Film Review: Hitler’s ChildrenThe heaviest of family baggage is carried by five among the second and third-generation descendants of Hitler’s most notorious henchmen, who candidly share their unfortunate legacy. As fascinating as it is provocative about aspects of evil, guilt
Vet documentary filmmaker Chanoch Ze’evi, armed with a great premise, access and a fine production and research team, brings to the screen a handful of forthcoming adults who have the misfortune of living with a shared name and varying degrees of guilt about their relatives’ key roles in the deaths of many millions of innocent people.
Several of the subjects of Hitler’s Children have written books about their heritage and speak about the burden of carrying their notorious names. Several also portray unhappy childhoods or life with parents who totally lacked affection and were severe taskmasters to the point of demanding that meticulous shoe-polishing chores also meant polishing soles. So horrible were their relatives, most, in large part, were put to death by hanging after the war or cheated verdicts by committing suicide.
Niklas Frank, Hitler’s godson and the son of Hans Frank, the Führer’s appointee as governor of occupied Poland who had oversight of the ghettoes and death camp, is the most proactive and outspoken regarding his anti-Nazi sentiments. He has broken a taboo by writing a savage book about his father, denouncing him in the harshest terms (“a slime- hole of a Hitler fanatic”) and traveling throughout Germany for many decades speaking to students about the terrible Nazi legacy and the sins of his own father.
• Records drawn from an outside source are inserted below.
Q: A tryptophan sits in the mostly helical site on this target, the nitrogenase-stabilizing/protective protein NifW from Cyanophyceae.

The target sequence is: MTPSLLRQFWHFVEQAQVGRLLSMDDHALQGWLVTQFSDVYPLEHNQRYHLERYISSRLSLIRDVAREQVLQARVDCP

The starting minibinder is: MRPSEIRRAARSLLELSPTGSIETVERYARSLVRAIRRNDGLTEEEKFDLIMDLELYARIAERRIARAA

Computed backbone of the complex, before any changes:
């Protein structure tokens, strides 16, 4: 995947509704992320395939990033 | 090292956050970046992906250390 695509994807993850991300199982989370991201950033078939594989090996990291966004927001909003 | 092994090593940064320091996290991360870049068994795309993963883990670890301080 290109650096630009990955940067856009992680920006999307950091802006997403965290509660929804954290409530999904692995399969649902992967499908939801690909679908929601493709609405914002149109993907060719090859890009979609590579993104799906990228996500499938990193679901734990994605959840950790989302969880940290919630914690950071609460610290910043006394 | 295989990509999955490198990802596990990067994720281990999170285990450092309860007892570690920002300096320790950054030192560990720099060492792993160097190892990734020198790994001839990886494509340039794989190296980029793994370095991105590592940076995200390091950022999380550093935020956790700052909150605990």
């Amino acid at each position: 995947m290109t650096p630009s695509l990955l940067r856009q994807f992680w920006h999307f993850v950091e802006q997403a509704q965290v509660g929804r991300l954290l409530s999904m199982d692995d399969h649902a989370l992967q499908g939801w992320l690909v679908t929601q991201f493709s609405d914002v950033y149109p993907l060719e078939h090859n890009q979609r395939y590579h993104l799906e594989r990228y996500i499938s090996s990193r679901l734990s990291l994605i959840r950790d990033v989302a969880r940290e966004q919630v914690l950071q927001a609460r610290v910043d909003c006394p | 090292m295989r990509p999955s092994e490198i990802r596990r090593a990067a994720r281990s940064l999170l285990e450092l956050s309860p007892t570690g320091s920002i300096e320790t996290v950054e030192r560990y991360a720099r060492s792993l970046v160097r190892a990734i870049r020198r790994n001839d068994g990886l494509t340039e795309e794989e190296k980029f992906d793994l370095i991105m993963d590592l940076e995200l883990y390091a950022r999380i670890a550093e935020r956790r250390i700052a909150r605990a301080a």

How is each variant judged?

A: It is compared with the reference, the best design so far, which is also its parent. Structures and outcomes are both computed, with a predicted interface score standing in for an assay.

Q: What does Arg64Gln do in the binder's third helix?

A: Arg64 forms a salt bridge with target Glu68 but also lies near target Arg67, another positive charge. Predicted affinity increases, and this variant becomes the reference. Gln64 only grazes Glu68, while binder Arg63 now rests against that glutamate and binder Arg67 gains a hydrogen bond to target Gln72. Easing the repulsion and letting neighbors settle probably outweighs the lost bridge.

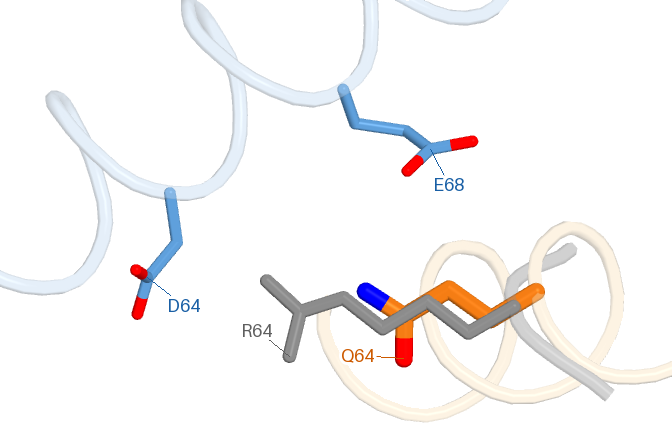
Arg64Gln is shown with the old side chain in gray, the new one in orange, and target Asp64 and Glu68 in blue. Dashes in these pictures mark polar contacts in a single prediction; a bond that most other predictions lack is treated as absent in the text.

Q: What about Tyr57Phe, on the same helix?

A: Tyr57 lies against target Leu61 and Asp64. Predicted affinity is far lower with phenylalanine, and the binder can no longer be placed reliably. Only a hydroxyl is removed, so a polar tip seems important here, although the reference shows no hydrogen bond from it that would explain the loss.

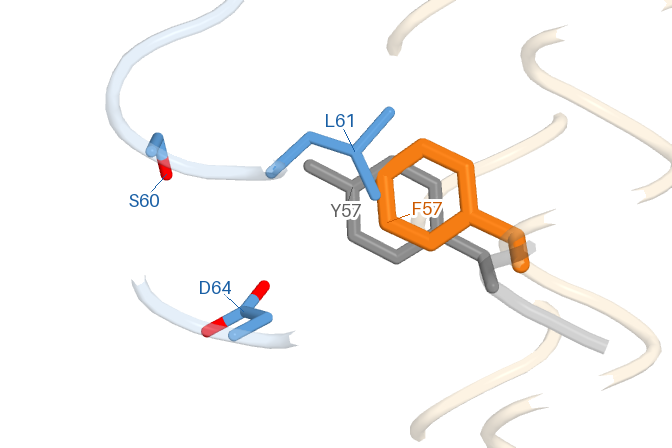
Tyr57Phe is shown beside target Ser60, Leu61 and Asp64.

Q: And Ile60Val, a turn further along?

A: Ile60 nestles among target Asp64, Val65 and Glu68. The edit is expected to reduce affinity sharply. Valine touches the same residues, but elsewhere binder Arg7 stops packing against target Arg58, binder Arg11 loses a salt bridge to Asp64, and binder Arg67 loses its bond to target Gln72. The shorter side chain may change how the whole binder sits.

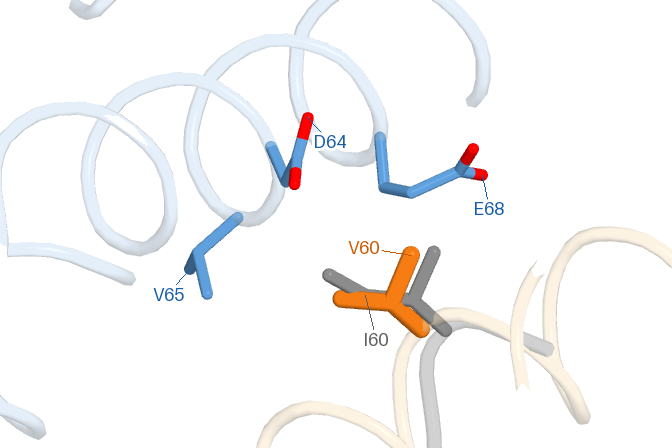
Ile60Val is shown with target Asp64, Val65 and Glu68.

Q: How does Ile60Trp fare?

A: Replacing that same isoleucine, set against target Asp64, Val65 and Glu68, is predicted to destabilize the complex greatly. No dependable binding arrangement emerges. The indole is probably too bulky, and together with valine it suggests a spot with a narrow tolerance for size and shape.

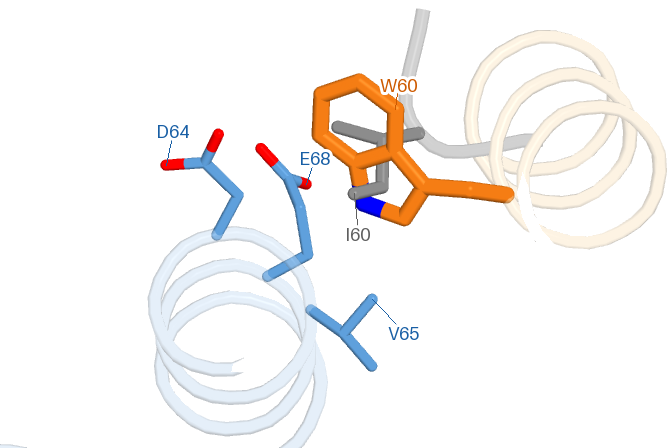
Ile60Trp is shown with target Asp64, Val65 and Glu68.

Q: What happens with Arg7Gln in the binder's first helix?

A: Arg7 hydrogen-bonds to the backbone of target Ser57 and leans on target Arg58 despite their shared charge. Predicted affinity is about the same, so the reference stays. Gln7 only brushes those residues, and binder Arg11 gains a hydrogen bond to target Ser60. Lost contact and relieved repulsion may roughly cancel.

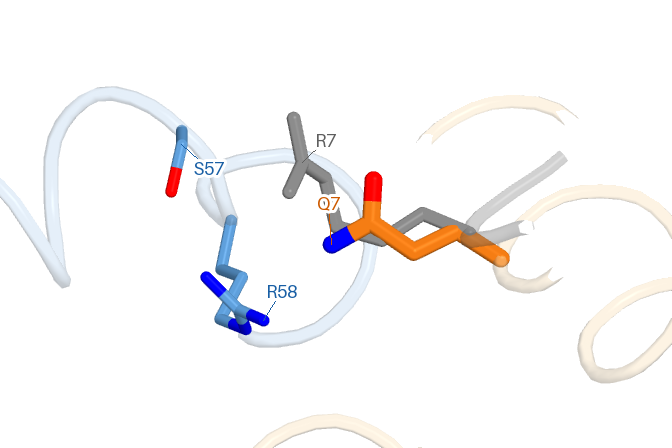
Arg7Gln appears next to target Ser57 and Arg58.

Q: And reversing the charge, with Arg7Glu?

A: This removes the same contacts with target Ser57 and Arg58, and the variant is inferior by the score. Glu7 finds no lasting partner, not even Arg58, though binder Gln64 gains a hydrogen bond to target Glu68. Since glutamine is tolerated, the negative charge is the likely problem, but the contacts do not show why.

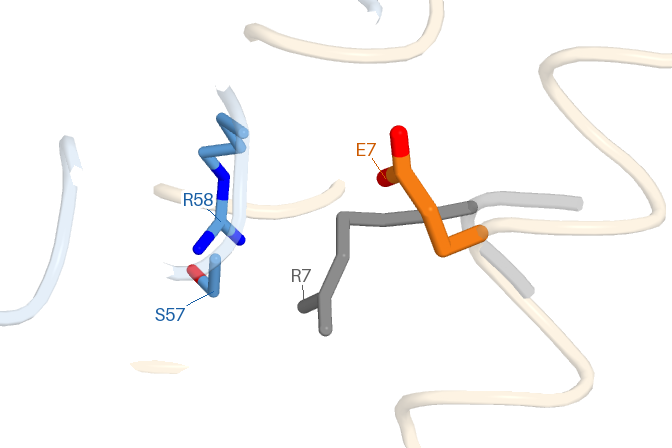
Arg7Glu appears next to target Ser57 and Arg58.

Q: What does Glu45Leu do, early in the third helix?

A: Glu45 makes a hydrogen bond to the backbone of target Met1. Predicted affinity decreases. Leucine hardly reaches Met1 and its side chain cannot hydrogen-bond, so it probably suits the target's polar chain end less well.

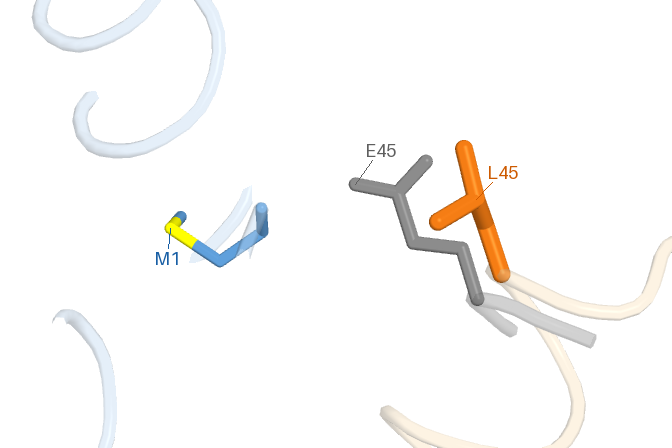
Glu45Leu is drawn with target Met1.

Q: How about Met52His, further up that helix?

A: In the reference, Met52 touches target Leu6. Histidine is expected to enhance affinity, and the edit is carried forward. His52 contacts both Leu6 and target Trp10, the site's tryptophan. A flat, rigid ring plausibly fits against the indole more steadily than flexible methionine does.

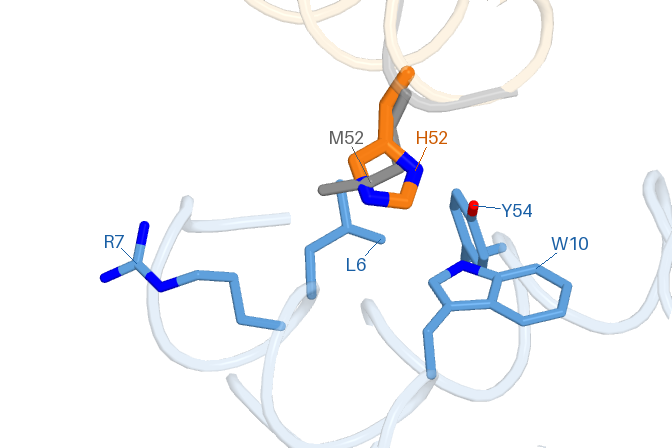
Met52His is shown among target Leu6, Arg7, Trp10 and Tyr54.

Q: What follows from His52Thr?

A scholar and man of great purpose, Frank impresses on several counts and has the support of a loving, supportive family that shares his views and purpose.
Grand-niece of one of the highest-profile, highest-placed Nazis—flashy, fleshy Luftwaffe commander Herman Göring—Bettina Göring admits to looking like her great uncle and possibly sharing some of his traits. Such proximity, among more serious matters, helps explain why she and her brother both subjected themselves to sterilization so the genes would stop with them and why she became a kind of recluse living in a remote outpost of New Mexico without electricity and in New Age style. But there are aspects of her German heritage that she cherishes—the classical music and literature. Also missing German food, she, with her husband, occasionally throws German dinner parties where guests also join in singing German songs.
Somehow, the name “Himmler” didn’t initially scare off the Israeli Jew and son of Holocaust survivors who married Katrin Himmler, grand-niece of Heinrich Himmler, mastermind of the mass extermination. Apparently no longer with her husband (their growing arguments, she explains without elaboration, began reflecting too much of their Jewish and German stereotypes), Himmler, while clearly being virulently anti-Nazi, appears to have made a healthy transition away from her legacy and is, as the French might say, comfortable in her skin.
Monika (Goeth) Hertwig, now a grandmother, is the daughter of Amon Goeth, immortalized as the sadistic commander of the Plaszow death camp in Steven Spielberg’s Schindler’s List. Hertwig talks about the shocking ways she learned about who her father really was and about her realization that Plaszow wasn’t just a “work” camp. Suffice it to say that Hertwig is one person who will never go see Schindler’s List again.
Rainer Hoess, the grandson of Auschwitz commander Rudolf Hoess, packs the biggest emotional wallop. He travels to Auschwitz with Berlin-based Israeli journalist Eldad Beck, himself a third-generation Holocaust survivor. Hoess visits the camp grounds and museum and, armed with old family photographs of the villa near the crematoria where his grandfather lived and his father played with expensive toys like a normal kid, sees the old family home. Hoess often goes teary-eyed, most memorably when he answers questions at a session that brings him face-to-face with a crowd of Israeli youths.
Viewers may not share Beck’s somewhat dismissive reaction to Hoess’ emotional confrontation with these young people when the journalist tells the filmmaker, “It was all too quick.” But the film’s most cynical view comes from Frank, who confesses, “I don’t trust us Germans, unfortunately, [especially] if the economy turns bad again... Yes, I have concerns.”
The well-made doc, whose subjects seem largely sincere and reliable (with some arguably maybe a bit fuzzy), leaves us with a few unanswered questions, the least important being why the five progeny were all so amenable to share such dark aspects of their lineage. But it’s Frank who raises the most pressing question (and provides hints of his answer): Can an evil of the Holocaust’s magnitude happen again in Germany? At least Hitler’s Children, unlike the upcoming, mesmerizing German-Australian co-production Lore, provides hope along with clues to an answer.